COGNITIVE_ACTIONS_EXECUTE_URL = "https://api.cognitiveactions.com/actions/execute"  # Hypothetical endpoint

action_id = "379c5b60-384f-45bb-96b7-4cd16fbb5aa8"  # Action ID for Relight Portraits with Backgrounds

# Construct the input payload based on the action's requirements
payload = {
    "steps": 25,
    "width": 512,
    "height": 832,
    "prompt": "Woman, detailed face, sci-fi RGB glowing, cyberpunk",
    "lightSource": "Use Background Image",
    "outputFormat": "webp",
    "subjectImage": "https://replicate.delivery/pbxt/KtCKrs9sxPF3HciwoWL0TTVM9Nde7ySDWpO9S2flTiyi9Pp3/i3.png",
    "guidanceScale": 2,
    "outputQuality": 80,
    "numberOfImages": 1,
    "backgroundImage": "https://replicate.delivery/pbxt/KxPIbJUjSmVBlvn0M3C8PAz6brN5Z0eyZSGcKIVw3XfJ6vNV/7.webp",
    "additionalPrompt": "best quality",
    "computeNormalMaps": false,
    "highResolutionScale": 1.5,
    "avoidAttributesPrompt": "lowres, bad anatomy, bad hands, cropped, worst quality",
    "highResolutionDenoiseAmount": 0.5
}

headers = {
    "Authorization": f"Bearer {COGNITIVE_ACTIONS_API_KEY}",
    "Content-Type": "application/json"
}

try:
    response = requests.post(
        COGNITIVE_ACTIONS_EXECUTE_URL,
        headers=headers,
        json={"action_id": action_id, "inputs": payload}  # Hypothetical structure
    )
    response.raise_for_status()  # Raise an exception for bad status codes (4xx or 5xx)

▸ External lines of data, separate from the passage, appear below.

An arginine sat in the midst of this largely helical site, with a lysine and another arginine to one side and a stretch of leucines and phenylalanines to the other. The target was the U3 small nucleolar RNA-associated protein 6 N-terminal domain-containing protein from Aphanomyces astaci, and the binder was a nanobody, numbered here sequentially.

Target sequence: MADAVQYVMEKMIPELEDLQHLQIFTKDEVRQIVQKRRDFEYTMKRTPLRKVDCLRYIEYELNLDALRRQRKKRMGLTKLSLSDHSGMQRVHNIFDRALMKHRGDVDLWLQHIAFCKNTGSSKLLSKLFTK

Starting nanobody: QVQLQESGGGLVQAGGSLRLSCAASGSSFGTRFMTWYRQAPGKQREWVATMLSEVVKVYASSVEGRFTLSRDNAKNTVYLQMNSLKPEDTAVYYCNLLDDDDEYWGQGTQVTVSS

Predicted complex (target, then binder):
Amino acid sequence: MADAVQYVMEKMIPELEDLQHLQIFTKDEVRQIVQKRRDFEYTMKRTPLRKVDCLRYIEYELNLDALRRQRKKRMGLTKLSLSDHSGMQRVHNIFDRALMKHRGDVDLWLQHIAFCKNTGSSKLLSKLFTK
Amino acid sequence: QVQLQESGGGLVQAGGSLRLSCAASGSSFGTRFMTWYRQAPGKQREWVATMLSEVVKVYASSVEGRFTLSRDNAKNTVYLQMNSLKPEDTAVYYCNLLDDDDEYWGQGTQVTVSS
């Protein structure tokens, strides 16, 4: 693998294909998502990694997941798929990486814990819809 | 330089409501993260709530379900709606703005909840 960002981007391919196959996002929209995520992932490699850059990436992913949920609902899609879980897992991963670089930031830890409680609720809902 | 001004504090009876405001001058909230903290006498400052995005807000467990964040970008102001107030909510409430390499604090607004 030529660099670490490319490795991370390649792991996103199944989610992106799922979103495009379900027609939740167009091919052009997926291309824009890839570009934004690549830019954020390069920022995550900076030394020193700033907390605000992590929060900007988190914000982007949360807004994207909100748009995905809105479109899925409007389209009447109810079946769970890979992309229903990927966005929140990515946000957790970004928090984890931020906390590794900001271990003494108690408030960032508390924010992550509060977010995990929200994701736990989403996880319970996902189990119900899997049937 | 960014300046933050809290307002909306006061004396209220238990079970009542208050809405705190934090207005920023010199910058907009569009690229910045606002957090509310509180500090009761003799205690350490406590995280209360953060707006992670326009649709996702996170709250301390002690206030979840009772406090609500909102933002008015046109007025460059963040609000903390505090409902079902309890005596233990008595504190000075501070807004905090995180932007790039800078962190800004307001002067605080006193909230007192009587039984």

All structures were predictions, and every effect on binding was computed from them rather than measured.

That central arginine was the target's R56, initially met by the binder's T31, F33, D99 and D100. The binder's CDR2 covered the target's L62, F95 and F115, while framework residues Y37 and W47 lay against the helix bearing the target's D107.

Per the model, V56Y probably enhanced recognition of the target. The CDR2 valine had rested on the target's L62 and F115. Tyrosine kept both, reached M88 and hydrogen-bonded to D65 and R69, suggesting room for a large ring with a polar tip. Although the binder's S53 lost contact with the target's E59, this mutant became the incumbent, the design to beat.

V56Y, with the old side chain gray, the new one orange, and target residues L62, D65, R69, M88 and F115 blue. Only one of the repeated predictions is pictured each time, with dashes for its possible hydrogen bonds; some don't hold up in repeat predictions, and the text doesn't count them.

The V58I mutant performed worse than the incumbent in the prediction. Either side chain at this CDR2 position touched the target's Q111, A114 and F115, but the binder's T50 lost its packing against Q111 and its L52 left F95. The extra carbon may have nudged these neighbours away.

    result = response.json()
    print("Action executed successfully:")
    print(json.dumps(result, indent=2))

except requests.exceptions.RequestException as e:
    print(f"Error executing action {action_id}: {e}")
    if e.response is not None:
        print(f"Response status: {e.response.status_code}")
        try:
            print(f"Response body: {e.response.json()}")
        except json.JSONDecodeError:
            print(f"Response body: {e.response.text}")

In this code snippet, replace YOUR_COGNITIVE_ACTIONS_API_KEY with your actual API key. The payload variable is constructed based on the action's input schema. This example demonstrates how to send a request to the Cognitive Actions service, handle the response, and print the results.

Conclusion

The Relight Portraits with Backgrounds action provides a powerful way to enhance portrait images by integrating them with backgrounds while ensuring realistic lighting. By leveraging this Cognitive Action, developers can easily improve their applications’ image processing capabilities. Whether you're looking to create stunning visuals for marketing materials or enhance personal projects, this tool is a valuable addition to your toolkit. Explore the possibilities and let your creativity shine!